- Chris Baroniuk
- Technology Business Correspondent
Image source, Getty Images
The UN says there are water-scarce communities on every continent.
Surrounded by the sea, the earth is rich in water. Unfortunately only 2.5% of it is fresh water. Demand for drinking water is projected to touch trillion cubic meters by 2030.
Seawater desalination plants can help distribute as much water as needed.
However, producing drinking water by this method is considered to be more expensive.
Ships with brackish water treatment plants may be the solution.
Will nuclear reactors be the solution?
These ships, which are powered by nuclear reactors, can go to drought-affected islands or coastal areas and bring both clean drinking water and electricity.
“This allows them to go uninterrupted and fill the tanks with water,” said Mickel Poe, CEO of Core Power, which designed the plant.

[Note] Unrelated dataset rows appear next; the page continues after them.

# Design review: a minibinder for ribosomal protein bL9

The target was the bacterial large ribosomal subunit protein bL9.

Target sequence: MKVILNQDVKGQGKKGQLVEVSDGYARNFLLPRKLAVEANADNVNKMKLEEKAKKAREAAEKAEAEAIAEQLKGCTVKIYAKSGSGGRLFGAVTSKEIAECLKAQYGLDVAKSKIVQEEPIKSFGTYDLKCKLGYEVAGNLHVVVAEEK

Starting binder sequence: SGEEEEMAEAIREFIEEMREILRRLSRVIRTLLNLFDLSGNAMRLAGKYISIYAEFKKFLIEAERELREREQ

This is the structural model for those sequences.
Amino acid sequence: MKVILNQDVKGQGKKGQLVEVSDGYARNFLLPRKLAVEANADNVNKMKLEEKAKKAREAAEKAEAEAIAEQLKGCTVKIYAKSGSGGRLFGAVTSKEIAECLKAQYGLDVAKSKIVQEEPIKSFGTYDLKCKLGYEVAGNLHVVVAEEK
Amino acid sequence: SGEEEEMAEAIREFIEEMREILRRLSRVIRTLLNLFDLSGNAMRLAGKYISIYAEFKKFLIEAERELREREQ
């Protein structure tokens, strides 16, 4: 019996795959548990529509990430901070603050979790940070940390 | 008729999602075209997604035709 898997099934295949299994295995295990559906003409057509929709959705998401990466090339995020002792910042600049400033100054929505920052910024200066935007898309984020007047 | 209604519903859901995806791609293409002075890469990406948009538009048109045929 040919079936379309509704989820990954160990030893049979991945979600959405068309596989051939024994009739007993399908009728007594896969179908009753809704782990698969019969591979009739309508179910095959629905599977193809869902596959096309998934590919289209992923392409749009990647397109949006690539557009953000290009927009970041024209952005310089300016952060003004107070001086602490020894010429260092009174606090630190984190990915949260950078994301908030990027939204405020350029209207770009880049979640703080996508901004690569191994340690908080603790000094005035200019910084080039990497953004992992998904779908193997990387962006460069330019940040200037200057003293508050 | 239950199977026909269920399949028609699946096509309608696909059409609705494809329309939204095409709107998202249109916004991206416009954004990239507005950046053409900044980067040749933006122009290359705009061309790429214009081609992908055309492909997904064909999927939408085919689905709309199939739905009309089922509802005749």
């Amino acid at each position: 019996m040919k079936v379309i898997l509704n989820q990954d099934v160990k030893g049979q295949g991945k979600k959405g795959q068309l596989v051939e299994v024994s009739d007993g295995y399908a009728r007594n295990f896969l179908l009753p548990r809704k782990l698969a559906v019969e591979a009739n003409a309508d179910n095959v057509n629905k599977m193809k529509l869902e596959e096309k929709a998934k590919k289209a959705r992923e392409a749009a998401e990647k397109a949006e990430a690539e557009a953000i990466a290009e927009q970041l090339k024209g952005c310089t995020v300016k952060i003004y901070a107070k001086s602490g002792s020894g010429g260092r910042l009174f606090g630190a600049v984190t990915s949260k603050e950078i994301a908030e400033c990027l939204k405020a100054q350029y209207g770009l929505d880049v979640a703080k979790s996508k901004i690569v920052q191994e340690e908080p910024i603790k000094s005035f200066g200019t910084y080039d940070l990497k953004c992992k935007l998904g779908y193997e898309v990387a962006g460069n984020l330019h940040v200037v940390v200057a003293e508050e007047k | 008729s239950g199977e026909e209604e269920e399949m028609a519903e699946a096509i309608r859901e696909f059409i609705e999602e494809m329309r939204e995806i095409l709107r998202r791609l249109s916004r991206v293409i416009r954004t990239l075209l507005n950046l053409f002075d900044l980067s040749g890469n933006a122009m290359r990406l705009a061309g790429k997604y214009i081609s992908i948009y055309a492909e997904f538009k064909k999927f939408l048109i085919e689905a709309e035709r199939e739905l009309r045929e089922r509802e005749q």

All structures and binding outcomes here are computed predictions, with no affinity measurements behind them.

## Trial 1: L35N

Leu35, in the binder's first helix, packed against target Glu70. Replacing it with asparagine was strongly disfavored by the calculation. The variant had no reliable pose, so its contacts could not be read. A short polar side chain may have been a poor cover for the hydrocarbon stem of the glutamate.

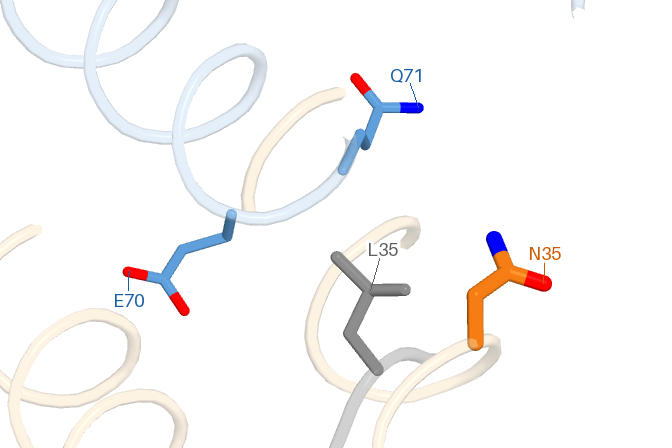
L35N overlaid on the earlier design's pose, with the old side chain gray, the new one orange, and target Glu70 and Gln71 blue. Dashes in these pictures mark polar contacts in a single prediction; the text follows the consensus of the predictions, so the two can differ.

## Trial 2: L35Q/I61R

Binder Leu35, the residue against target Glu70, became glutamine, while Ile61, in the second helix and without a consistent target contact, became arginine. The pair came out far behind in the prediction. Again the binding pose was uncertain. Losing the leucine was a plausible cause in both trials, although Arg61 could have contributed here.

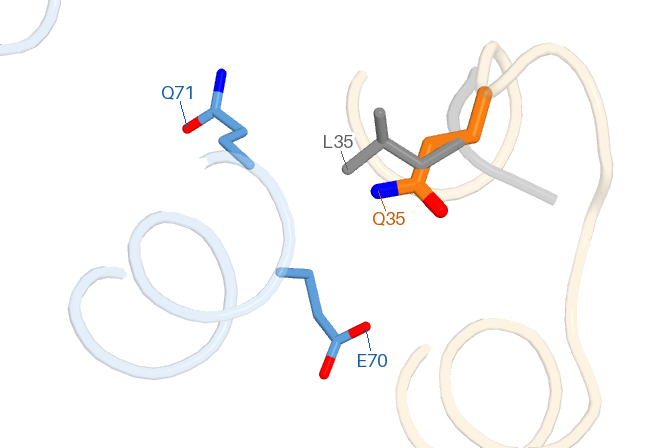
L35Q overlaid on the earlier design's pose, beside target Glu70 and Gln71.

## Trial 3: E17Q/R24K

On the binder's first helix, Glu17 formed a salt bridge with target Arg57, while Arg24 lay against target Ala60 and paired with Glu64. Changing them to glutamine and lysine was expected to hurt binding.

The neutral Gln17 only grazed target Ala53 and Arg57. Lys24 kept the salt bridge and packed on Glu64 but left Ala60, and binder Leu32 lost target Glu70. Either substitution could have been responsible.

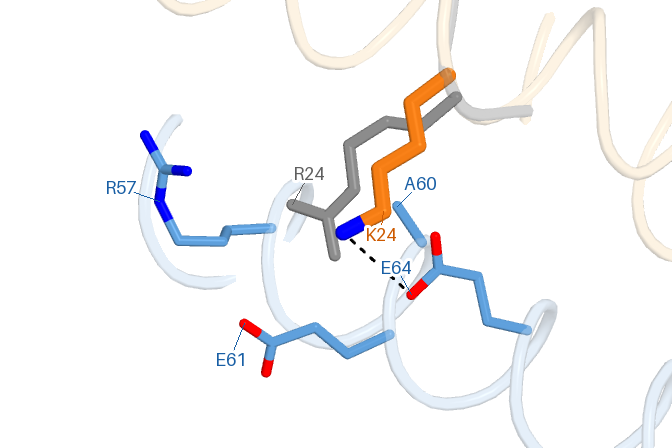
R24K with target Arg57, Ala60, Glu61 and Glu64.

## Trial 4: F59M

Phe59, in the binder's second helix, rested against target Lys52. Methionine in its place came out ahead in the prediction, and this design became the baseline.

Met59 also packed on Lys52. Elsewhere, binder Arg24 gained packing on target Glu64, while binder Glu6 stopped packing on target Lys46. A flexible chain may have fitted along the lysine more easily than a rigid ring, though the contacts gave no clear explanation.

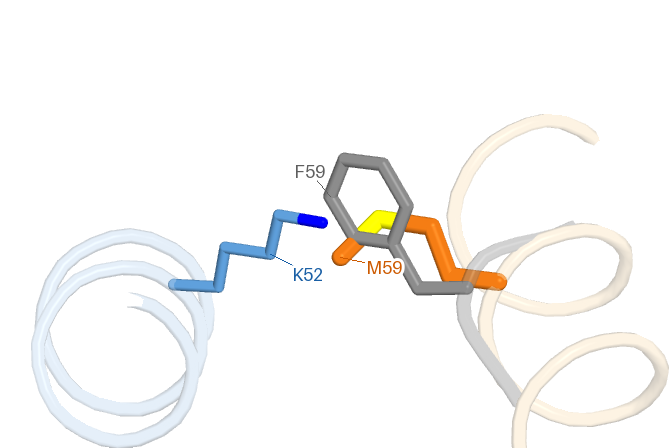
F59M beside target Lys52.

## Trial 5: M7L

The plan may not seem feasible, but the U.S. Navy has in the past provided services during such disasters through such reactors. Moreover, Russia has already designed such floating nuclear reactors.
There are about 20,000 brackish water treatment plants operating worldwide, most of which are located along the coast. Most of these plants are located in Saudi Arabia, the United Arab Emirates, Kuwait, the United Kingdom, China, the United States, Brazil, South Africa and Australia.
However, some engineers claim that such technology will reduce the cost of operating offshore, rather than offshore, and that they could easily absorb seawater and pay for shipping.
Image source, CORE POWER
Engineers have been dreaming for decades of designing such plants to be powered by nuclear reactors floating in the ocean.
For this, Core Power prefers to use small cargo ships. However, containers with brackish water desalination technology are stacked on the ship. The reactor at the center of the ship is designed to operate. This reactor supplies much of the electricity needed.
Plants with such reactors can have different levels of power generation, ranging from 5 megawatts to 70 megawatts, Boe says. Five megawatts of electricity can discharge 35,000 cubic meters of water or 14 Olympic swimming pools of fresh water daily.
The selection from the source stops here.